Calcutta High Court
Uday Chandra Karji vs Maharaja Nripendra Narayan Bhup ... on 13 January, 1909
Equivalent citations: 1IND. CAS.4
JUDGMENT
1. The plaintiff is the appellant. A record of rights having been prepared the plaintiff was recorded in it as a tenure holder and his tenure as not held at fixed rent. He then brought a suit under Section 106 of the Bengal Tenancy Act before the Settlement Officer, who decreed the suit and hold that the tenure of the plaintiff was very old, in fact existing from period of 150 years before 1884. On the defendant appealing to the Special Judge that learned officer held that, inasmuch as the original tenure of which the rent was 4 Rupees 8 Annas, was split up into two tenancies in 1291 (1884) that old tenure ceased to exist and under the new contract instead of that tenure there sprang up two new tenancies at the rental of Rs. 2-4 each. On that ground he held that the plaintiff was not entitled to claim that his tenure had existed from the time of the permanent settlement.
2. Our attention has been drawn to Clause (2) of Section 50 of the Bengal Tenancy Act by the learned pleader for the plaintiff-appellant and it has been contended that the presumption arises in favour of the plaintiff's contention under that section, But we find that Clause (3) of that section, which is a special protection for lights, provides that the operation of Section 50, so far as it relates to lands held by a raiyat, shall not be affected by the fact of the land having been separated from other land which formed with it a single holding. The plaintiff's predecessors held under a contract with the landlord with, regard to one tenure bearing a rental of Rs. 4-8, which in 1884 was split up into two tenancies each bearing a rent of Rs. 2-4. It is contended on behalf of the plaintiff that as a matter of fact there has been no change either in the rent or in the rate of rent. What has been done is that for the sake of convenience the old tenure has been divided into two, bearing an equal jama. But as a matter of fact since 1884 there have been two tenancies not under the contract under which the old tenure was held but under a new contract between the landlord and the tenure-holder. These two tenancies are two distinct tenancies under a different contract and for payment of arrears of rent separate suits have to be brought. It cannot be said that the old tenure still exists in the shape of these two new tenancies.
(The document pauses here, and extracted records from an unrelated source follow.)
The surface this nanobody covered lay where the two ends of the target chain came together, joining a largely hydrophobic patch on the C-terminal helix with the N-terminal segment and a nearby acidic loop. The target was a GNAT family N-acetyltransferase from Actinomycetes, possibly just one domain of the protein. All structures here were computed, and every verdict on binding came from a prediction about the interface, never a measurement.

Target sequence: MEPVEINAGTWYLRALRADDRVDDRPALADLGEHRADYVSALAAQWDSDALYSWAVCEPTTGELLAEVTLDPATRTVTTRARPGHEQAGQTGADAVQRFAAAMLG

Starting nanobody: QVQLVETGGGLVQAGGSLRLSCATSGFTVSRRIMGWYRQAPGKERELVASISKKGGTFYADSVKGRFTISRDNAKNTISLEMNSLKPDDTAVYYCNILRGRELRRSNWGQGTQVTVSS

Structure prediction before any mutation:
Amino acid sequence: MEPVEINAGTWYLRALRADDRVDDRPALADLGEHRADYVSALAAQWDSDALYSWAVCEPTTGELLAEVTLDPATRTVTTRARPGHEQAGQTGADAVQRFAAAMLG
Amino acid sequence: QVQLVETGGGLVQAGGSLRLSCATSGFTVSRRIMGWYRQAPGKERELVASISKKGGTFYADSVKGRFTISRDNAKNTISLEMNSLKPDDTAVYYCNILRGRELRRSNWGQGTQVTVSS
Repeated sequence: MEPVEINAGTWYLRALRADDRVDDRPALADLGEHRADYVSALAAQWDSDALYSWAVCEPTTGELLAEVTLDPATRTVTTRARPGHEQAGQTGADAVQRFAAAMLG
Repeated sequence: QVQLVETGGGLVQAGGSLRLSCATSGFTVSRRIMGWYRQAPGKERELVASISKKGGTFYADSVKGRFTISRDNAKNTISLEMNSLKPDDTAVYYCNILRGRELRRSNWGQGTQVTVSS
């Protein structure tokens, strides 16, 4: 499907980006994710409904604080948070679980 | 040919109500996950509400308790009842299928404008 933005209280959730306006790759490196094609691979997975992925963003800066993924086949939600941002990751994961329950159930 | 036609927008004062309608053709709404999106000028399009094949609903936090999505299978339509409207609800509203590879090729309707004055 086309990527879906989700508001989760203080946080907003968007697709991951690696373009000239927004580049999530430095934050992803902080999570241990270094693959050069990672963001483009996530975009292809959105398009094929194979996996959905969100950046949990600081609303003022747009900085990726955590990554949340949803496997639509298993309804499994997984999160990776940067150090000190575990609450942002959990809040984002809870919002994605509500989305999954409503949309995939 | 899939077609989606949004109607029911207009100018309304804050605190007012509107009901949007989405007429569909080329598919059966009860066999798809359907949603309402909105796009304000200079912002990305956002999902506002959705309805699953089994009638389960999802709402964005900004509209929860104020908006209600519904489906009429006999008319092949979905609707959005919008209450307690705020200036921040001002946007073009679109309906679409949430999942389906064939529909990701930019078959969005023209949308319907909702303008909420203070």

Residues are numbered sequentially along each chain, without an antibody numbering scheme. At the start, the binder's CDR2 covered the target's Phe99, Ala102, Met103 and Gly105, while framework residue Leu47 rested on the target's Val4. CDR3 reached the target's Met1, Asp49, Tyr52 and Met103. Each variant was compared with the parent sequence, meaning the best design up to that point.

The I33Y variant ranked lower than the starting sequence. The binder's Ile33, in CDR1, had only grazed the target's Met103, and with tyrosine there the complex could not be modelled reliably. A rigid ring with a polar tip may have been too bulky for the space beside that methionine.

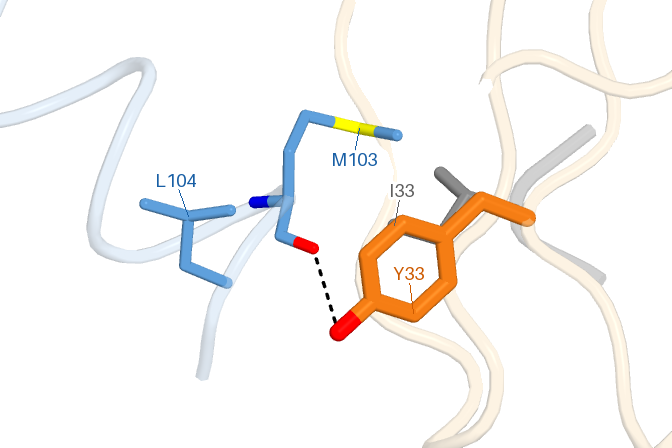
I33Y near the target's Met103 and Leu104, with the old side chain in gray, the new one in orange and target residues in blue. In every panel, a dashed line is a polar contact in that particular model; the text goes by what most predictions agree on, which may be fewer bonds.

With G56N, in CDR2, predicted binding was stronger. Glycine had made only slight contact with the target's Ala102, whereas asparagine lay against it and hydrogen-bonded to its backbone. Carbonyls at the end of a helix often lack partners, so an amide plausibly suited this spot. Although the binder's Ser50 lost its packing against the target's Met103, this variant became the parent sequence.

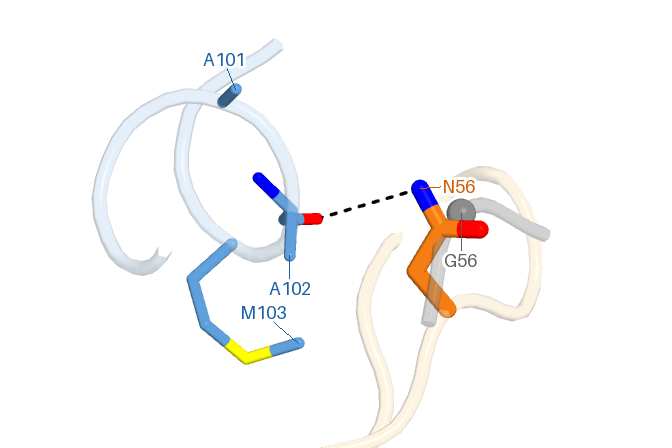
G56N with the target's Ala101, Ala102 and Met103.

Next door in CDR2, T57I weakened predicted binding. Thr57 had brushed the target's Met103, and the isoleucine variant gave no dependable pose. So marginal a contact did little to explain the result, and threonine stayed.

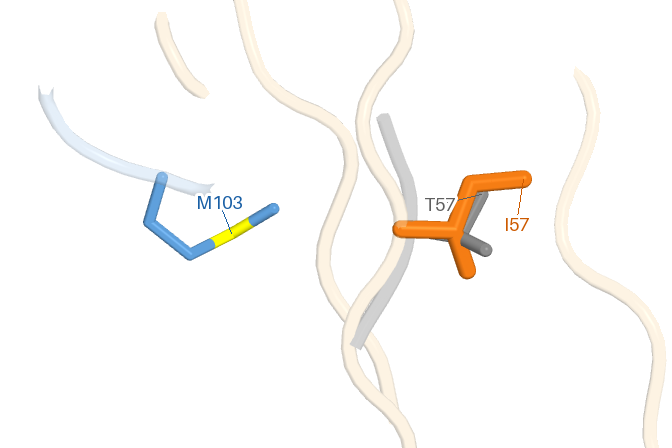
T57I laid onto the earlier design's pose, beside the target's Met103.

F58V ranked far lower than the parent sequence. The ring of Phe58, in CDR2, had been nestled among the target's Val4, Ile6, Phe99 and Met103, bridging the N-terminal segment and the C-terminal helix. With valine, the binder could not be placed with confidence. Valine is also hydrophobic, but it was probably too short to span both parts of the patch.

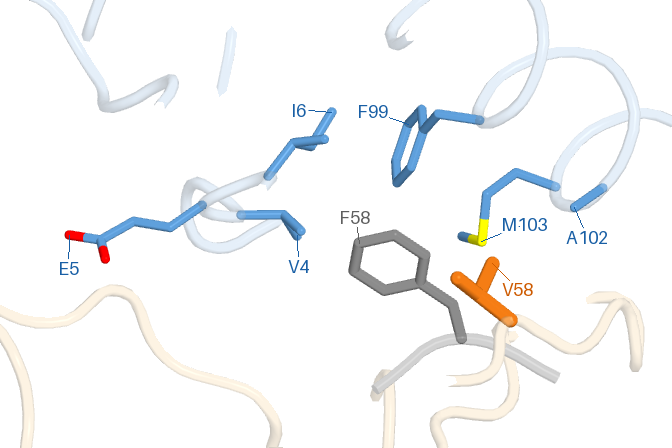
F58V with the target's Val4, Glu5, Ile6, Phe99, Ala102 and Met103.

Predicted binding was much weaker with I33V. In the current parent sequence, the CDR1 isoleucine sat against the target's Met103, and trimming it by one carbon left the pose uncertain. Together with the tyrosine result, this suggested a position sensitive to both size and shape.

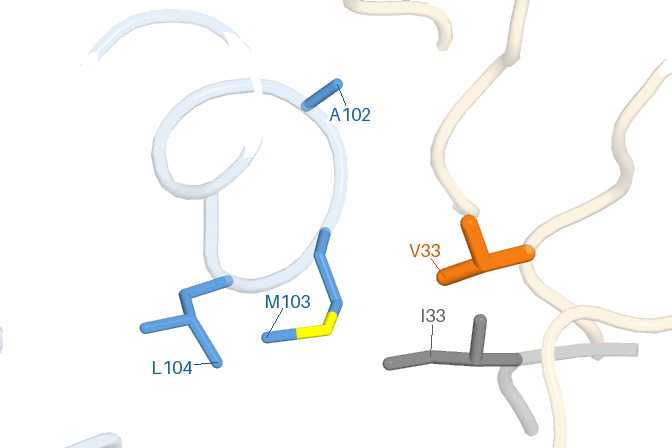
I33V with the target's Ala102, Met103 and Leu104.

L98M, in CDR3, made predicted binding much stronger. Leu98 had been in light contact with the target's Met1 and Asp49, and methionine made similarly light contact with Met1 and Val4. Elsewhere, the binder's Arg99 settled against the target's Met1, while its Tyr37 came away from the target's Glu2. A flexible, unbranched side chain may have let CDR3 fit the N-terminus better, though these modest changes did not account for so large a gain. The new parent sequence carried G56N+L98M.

3. The words "so far as it relates to land held by a raiyat" in Section 50, Sub-section (3), clearly imply that the operation of the section, so far as it relates to land held by a tenure-holder, is affected by the separation of the land from other land which formed with it a single tenure. Under these circumstances we think that the judgment of the Special Judge is unassailable. This appeal is accordingly dismissed with costs.